IgG4-related disease (IgG4-RD) is an immune-mediated fibro-inflammatory condition that can affect multiple organs and lead to tumefactive, tissue-destructive lesions and organ failure. In the past decade, the disease has become recognized as a unified systemic disorder that links many individual organ conditions once considered unrelated. Involvement of nearly every anatomic site has been reported, but the most commonly affected organs or tissue sites are the pancreas, biliary tract, major salivary glands (submandibular, parotid), lacrimal glands, retroperitoneum, and lymph nodes. The epidemiology of the disease remains poorly understood. It is often mistaken for cancer, an infection or another immune-mediated condition (e.g., Sjögren’s syndrome, granulomatosis with polyangiitis, giant cell arteritis). Multiple approaches to the IgG4-RD management have been reported, but no randomized clinical trials have been conducted and there are no formal treatment guidelines. In preparation for the Second International Symposium on IgG4-RD and Associated Conditions, an international panel of 42 experts assembled to develop recommendations for the management of IgG4-RD.

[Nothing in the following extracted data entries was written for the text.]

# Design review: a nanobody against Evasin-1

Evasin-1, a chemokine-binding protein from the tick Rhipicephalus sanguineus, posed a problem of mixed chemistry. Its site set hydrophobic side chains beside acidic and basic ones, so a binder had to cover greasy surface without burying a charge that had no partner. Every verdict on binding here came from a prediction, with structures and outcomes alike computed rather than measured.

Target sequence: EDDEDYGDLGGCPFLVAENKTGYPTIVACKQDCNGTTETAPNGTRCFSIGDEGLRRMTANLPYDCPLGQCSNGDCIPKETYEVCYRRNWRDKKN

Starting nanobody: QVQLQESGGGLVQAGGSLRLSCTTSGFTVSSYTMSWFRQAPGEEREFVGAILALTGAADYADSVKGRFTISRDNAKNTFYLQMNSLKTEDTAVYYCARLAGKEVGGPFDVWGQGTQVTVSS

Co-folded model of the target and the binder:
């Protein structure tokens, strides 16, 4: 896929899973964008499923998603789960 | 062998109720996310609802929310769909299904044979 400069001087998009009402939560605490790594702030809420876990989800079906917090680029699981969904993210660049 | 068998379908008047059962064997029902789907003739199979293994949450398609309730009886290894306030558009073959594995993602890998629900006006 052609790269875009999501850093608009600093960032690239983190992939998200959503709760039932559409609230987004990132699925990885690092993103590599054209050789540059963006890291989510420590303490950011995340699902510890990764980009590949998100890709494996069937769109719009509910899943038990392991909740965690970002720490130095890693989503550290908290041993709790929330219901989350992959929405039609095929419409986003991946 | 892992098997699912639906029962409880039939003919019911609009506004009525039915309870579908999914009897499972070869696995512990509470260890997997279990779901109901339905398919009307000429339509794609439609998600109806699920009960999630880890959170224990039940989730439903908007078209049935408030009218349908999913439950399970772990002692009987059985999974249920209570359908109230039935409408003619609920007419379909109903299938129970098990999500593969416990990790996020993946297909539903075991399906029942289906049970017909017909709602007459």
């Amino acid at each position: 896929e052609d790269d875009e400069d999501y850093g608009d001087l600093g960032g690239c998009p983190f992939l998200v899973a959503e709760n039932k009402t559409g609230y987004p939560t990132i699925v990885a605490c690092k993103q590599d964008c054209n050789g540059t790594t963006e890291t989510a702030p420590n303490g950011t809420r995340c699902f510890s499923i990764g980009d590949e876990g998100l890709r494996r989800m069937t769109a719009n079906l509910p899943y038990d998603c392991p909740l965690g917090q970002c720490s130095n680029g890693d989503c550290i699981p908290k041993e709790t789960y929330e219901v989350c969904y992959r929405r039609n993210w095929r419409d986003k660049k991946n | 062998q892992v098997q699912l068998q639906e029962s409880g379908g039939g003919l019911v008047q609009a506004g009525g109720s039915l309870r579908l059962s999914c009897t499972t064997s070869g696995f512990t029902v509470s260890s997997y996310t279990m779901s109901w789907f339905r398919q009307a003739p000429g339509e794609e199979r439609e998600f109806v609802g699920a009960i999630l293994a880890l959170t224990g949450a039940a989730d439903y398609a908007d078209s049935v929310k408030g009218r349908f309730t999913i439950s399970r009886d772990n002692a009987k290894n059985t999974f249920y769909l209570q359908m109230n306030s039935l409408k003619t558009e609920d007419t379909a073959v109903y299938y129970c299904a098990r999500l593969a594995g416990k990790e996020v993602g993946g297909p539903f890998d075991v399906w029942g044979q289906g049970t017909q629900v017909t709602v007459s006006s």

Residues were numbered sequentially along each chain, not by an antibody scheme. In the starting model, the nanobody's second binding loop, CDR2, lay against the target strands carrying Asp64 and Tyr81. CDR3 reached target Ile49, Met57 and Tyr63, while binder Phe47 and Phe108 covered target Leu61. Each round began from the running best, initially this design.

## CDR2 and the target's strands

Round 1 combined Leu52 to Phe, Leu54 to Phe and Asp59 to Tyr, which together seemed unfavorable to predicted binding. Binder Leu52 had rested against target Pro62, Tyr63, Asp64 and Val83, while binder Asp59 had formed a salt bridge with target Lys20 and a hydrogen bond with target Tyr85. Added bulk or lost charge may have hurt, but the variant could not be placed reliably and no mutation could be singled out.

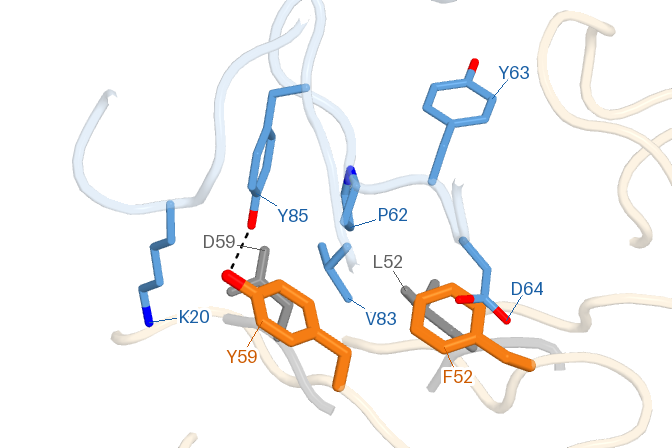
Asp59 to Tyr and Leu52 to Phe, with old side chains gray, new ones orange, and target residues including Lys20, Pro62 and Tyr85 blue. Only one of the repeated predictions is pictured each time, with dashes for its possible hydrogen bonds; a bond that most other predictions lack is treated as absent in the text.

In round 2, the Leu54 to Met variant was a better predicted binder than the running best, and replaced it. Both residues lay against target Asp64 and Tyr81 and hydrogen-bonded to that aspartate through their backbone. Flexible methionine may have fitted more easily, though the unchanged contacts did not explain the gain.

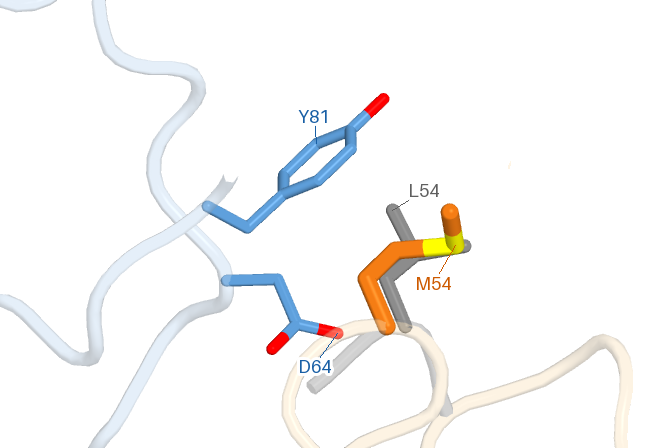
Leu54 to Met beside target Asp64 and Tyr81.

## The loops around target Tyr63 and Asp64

An article in the July issue of Arthritis & Rheumatology describes the process by which the guidance statement on the management and treatment of IgG4-related disease was developed and presents the seven recommendations that were developed. In short they are:
- The most accurate assessments in IgG4-RD are based on a full clinical history, physical examination, selected laboratory investigations, and appropriate radiologic studies.
- Diagnostic confirmation by biopsy is strongly recommended for the exclusion of malignancies and other IgG4-RD mimicking conditions.
- All patients with symptomatic, active IgG4-RD require treatment, some urgently. A subset of patients with asymptomatic IgG4-RD require treatment.
- Glucocorticoids are the first-line agent for remission induction in all patients with active, untreated IgG4-RD unless contraindications to such treatment are present.
- Some but not all patients require the combination of glucocorticoids and a steroid-sparing immunosuppressive agent from the start of treatment. This is because glucocorticoid monotherapy ultimately will fail to control the disease and long-term glucocorticoid toxicities pose a high risk to patients.
- Following a successful course of induction therapy, certain patients benefit from maintenance therapy.
- Retreatment with glucocorticoids is indicated in patients who relapse off of treatment following successful remission induction. Following relapse, the introduction of a steroid-sparing agent for continuation in the remission maintenance period should be considered.
Khosroshahi A, Wallace ZS, Crowe JL, et al. International consensus guidance statement on the management and treatment of IgG4-related disease. Arthritis Rheumatol. 2015 Jul;67(7):1688–1699.